Aim of the exercise
Take every line containing "bonds" out of the records.

Data provided
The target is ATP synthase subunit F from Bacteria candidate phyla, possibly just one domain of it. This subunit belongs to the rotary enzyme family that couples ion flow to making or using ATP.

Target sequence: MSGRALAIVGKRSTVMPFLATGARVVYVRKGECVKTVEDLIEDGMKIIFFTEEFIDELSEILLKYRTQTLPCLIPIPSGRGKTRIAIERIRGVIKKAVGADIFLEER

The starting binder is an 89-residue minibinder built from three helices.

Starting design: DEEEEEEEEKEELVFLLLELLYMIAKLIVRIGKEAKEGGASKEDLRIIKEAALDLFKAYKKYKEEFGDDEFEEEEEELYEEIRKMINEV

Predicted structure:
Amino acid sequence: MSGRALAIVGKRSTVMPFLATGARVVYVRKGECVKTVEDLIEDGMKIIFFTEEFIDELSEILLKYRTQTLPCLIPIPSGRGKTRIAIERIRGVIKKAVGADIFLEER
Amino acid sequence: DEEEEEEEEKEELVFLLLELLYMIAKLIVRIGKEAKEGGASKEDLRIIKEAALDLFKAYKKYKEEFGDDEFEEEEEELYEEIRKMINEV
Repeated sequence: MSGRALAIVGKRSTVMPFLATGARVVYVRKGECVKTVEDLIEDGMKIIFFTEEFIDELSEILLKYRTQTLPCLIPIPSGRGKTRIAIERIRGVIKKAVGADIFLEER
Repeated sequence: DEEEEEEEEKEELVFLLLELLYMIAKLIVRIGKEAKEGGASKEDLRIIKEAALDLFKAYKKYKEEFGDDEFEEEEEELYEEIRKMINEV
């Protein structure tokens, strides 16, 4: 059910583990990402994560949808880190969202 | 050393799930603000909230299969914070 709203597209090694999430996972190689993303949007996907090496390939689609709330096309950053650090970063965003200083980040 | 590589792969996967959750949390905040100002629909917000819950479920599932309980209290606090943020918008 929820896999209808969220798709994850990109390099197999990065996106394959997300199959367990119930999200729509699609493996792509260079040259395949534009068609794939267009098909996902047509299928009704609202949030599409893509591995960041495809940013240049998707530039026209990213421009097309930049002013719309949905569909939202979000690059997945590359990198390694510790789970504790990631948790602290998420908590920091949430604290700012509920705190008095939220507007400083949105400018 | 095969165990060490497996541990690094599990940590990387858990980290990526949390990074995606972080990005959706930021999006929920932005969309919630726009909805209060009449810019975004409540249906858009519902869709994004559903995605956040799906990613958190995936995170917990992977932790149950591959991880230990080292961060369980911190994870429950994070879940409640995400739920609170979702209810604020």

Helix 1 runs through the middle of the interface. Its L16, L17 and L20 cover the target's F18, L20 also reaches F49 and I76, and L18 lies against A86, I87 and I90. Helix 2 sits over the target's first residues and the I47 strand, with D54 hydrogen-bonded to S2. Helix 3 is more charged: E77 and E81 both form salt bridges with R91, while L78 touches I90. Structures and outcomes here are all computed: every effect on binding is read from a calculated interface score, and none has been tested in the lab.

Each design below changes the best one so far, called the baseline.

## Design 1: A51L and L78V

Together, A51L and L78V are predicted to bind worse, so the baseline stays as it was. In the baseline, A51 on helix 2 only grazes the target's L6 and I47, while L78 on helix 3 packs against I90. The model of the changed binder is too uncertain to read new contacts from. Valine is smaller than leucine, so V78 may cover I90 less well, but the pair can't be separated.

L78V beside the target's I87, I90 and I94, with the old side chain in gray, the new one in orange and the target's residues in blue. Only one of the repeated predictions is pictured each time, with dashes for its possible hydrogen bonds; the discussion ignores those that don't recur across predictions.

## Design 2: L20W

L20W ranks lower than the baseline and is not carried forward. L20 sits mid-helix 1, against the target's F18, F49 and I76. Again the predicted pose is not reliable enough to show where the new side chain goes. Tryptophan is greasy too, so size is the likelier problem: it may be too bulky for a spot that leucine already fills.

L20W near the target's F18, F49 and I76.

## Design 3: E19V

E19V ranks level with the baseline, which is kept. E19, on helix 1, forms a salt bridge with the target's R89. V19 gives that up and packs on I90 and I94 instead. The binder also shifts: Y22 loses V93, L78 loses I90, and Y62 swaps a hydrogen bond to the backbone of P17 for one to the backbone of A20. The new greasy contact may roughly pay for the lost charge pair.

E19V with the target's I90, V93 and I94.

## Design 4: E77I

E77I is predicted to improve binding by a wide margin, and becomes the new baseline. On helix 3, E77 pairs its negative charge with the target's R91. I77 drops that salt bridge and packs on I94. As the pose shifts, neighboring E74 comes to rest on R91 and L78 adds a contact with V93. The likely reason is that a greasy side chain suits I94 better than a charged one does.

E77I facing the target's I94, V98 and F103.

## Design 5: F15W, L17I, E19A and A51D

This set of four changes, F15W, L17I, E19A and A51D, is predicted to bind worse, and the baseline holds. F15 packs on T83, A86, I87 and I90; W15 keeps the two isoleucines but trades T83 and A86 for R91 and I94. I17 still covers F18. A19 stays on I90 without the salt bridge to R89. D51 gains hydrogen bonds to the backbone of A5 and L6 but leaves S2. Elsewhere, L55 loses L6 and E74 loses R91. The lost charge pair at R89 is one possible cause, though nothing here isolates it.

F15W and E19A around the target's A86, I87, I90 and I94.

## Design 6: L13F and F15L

Solution
L78V beside the target's I87, I90 and I94, with the old side chain in gray, the new one in orange and the target's residues in blue. Only one of the repeated predictions is pictured each time, with dashes for its possible hydrogen bonds; the discussion ignores those that don't recur across predictions.
This set of four changes, F15W, L17I, E19A and A51D, is predicted to bind worse, and the baseline holds. F15 packs on T83, A86, I87 and I90; W15 keeps the two isoleucines but trades T83 and A86 for R91 and I94. I17 still covers F18. A19 stays on I90 without the salt bridge to R89. D51 gains hydrogen bonds to the backbone of A5 and L6 but leaves S2. Elsewhere, L55 loses L6 and E74 loses R91. The lost charge pair at R89 is one possible cause, though nothing here isolates it.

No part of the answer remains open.